Bientôt le jour et l'heure du crimes sont marqués. La femme adultère savait que son mari ne devait revenir que le soir; elle se procure un fusil, prépare elle-même la charge meurtrière, remet l'arme dans les mains de son complice, qu'elle place en embuscade derrière une haie située sur le chemin de Labauchède. Celui-ci s'était bien aperçu des froideurs de la Dubernet à son égard; mais, ne pensant pas qu'il pût y avoir si peu d'intervalle entre l'indifférence et la haine, il était dans une profonde sécurité. Arrivé à quelque distance de sa maison, il reçoit un coup de fusil qui lui donne la mort, et la Dubernet a l'imprudente audace de venir recueillir son dernier soupir; elle exhale une feinte douleur auprès du cadavre, tandis que son complice disparaît de la scène du crime.

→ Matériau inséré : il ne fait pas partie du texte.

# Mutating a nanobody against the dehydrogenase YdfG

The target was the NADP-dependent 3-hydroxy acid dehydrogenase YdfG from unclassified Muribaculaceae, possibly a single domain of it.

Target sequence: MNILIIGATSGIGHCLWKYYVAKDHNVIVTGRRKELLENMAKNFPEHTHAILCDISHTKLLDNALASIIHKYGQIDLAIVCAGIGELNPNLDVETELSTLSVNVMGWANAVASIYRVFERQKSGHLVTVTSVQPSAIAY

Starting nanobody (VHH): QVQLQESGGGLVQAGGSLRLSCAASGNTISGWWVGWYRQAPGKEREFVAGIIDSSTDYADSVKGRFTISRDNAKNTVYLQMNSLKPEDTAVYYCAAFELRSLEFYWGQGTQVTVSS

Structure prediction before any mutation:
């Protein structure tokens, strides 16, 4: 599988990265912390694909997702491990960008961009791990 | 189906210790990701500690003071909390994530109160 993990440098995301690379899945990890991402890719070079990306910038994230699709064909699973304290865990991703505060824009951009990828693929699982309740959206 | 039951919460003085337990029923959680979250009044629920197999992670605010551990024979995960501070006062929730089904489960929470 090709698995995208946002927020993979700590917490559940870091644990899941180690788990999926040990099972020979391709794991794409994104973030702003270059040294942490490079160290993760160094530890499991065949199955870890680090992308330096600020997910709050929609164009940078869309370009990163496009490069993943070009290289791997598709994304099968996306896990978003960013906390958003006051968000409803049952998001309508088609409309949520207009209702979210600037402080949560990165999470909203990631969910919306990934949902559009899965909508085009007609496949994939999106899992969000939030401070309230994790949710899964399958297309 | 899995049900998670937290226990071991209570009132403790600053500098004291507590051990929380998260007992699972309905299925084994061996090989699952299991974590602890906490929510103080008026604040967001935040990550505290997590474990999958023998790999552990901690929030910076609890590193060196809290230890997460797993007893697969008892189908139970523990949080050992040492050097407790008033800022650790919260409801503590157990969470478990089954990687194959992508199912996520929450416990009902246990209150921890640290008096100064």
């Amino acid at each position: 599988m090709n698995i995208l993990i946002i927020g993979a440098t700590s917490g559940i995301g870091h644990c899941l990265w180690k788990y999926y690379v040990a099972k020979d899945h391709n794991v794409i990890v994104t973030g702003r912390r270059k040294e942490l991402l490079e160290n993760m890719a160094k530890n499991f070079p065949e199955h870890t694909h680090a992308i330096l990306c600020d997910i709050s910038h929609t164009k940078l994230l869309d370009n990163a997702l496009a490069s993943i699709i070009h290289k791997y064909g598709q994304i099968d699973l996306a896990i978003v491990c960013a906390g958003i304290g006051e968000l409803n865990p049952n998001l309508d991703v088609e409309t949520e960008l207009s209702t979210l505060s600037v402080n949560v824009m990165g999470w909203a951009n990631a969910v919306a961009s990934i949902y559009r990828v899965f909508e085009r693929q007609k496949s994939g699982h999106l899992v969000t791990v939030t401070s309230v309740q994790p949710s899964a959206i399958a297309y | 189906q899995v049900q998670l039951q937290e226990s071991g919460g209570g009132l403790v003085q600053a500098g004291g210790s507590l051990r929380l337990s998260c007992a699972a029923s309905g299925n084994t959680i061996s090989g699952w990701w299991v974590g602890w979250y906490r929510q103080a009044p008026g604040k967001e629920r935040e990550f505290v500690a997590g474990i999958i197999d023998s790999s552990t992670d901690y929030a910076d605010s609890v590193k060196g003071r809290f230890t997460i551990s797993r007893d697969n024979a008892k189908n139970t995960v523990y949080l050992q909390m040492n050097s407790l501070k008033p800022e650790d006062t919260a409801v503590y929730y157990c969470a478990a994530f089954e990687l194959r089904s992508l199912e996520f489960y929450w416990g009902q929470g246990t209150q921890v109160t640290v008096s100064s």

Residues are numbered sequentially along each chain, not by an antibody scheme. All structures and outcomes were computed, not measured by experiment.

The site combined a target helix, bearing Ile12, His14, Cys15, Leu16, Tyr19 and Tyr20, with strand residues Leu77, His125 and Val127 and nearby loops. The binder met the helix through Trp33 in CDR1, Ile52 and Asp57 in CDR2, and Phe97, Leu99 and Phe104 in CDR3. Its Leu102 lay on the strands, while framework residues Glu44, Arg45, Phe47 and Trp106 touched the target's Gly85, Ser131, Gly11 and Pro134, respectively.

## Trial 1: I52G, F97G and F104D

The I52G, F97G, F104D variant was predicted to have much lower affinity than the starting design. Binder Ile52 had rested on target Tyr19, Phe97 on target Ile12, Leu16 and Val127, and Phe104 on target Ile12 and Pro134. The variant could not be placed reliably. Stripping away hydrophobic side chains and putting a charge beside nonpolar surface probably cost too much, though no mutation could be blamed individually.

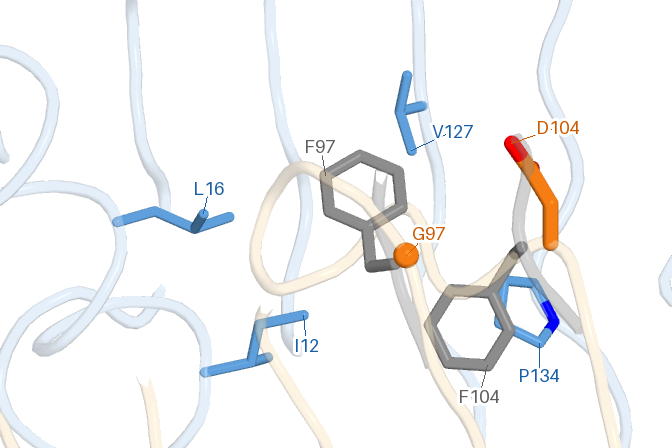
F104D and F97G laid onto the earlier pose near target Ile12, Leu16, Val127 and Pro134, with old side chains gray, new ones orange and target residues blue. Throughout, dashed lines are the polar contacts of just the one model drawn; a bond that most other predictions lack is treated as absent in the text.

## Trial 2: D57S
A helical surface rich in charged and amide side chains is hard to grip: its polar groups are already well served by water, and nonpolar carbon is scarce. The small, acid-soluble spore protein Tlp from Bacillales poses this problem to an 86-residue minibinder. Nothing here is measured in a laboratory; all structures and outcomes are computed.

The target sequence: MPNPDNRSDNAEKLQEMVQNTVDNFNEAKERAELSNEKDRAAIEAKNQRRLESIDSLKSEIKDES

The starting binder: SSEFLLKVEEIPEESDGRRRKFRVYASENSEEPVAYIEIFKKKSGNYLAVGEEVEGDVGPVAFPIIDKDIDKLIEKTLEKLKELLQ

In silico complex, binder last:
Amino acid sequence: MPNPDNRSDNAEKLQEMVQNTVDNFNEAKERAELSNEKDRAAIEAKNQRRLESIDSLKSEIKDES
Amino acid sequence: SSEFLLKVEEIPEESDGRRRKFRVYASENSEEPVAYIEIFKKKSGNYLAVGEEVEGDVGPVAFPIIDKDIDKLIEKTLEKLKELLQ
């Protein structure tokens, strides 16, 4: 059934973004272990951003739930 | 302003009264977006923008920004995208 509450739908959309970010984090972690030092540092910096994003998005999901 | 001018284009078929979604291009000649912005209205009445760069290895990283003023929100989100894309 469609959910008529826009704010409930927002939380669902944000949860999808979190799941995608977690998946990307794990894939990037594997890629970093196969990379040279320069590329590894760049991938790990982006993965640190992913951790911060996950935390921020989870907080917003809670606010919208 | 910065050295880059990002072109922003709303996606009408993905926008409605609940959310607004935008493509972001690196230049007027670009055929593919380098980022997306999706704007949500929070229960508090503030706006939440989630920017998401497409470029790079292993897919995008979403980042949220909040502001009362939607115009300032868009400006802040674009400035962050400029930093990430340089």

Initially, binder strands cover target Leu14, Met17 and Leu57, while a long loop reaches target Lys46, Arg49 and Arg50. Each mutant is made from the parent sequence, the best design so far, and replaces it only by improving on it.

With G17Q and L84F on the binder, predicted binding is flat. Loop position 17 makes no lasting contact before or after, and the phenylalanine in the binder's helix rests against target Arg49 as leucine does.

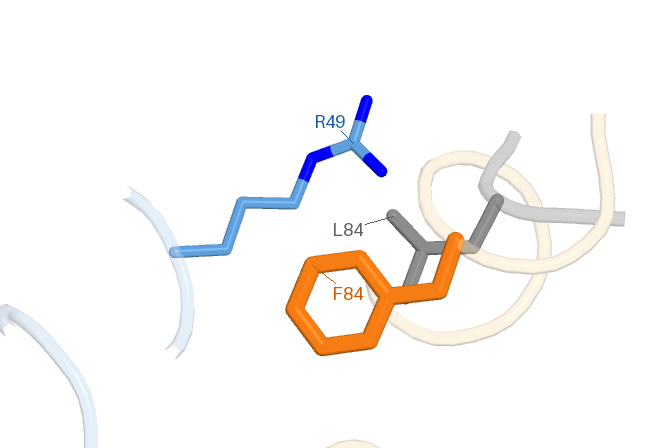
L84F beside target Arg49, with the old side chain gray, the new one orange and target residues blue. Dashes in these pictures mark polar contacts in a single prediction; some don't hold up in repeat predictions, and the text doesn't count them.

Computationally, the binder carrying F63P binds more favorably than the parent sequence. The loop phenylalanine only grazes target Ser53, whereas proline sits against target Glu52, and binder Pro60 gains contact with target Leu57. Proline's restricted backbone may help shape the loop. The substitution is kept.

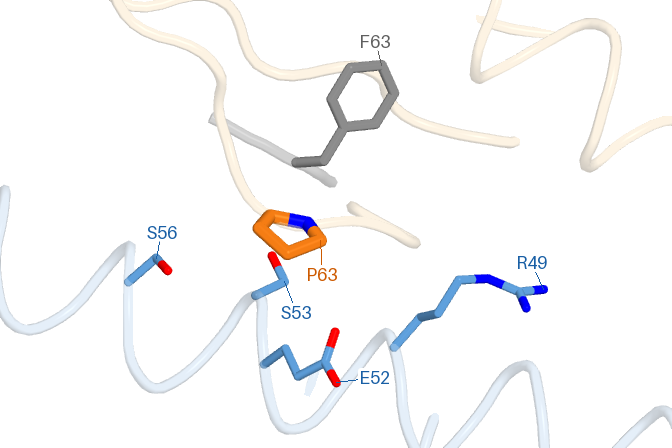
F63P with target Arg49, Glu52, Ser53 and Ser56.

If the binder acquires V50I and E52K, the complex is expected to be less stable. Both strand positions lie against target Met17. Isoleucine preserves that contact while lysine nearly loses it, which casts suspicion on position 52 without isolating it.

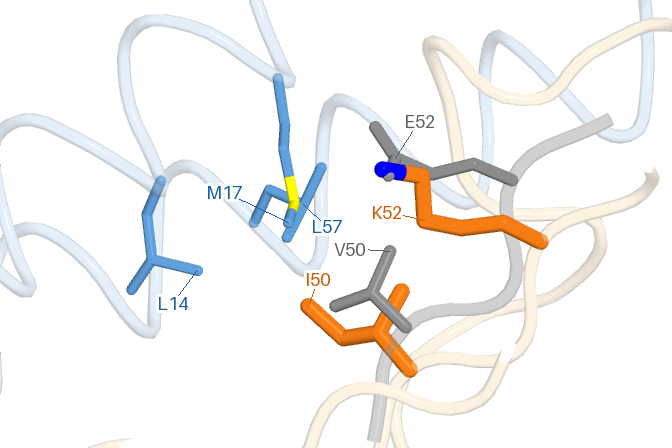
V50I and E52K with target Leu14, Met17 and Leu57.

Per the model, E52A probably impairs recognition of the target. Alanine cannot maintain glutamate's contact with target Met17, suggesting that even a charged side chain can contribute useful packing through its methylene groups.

Malgré tous leurs soins à se cacher, les auteurs de cet assassinat furent bientôt découverts. Le lieutenant-criminel de Mont-de-Marsan les condamna aux supplices qu'ils avaient mérité; et sur l'appel de cette sentence, le parlement de Bordeaux, par arrêt du 26 mai 1786, condamna l'assassin à être rompu, et sa complice à être pendue et brûlée; ce qui fut exécuté quelques jours après.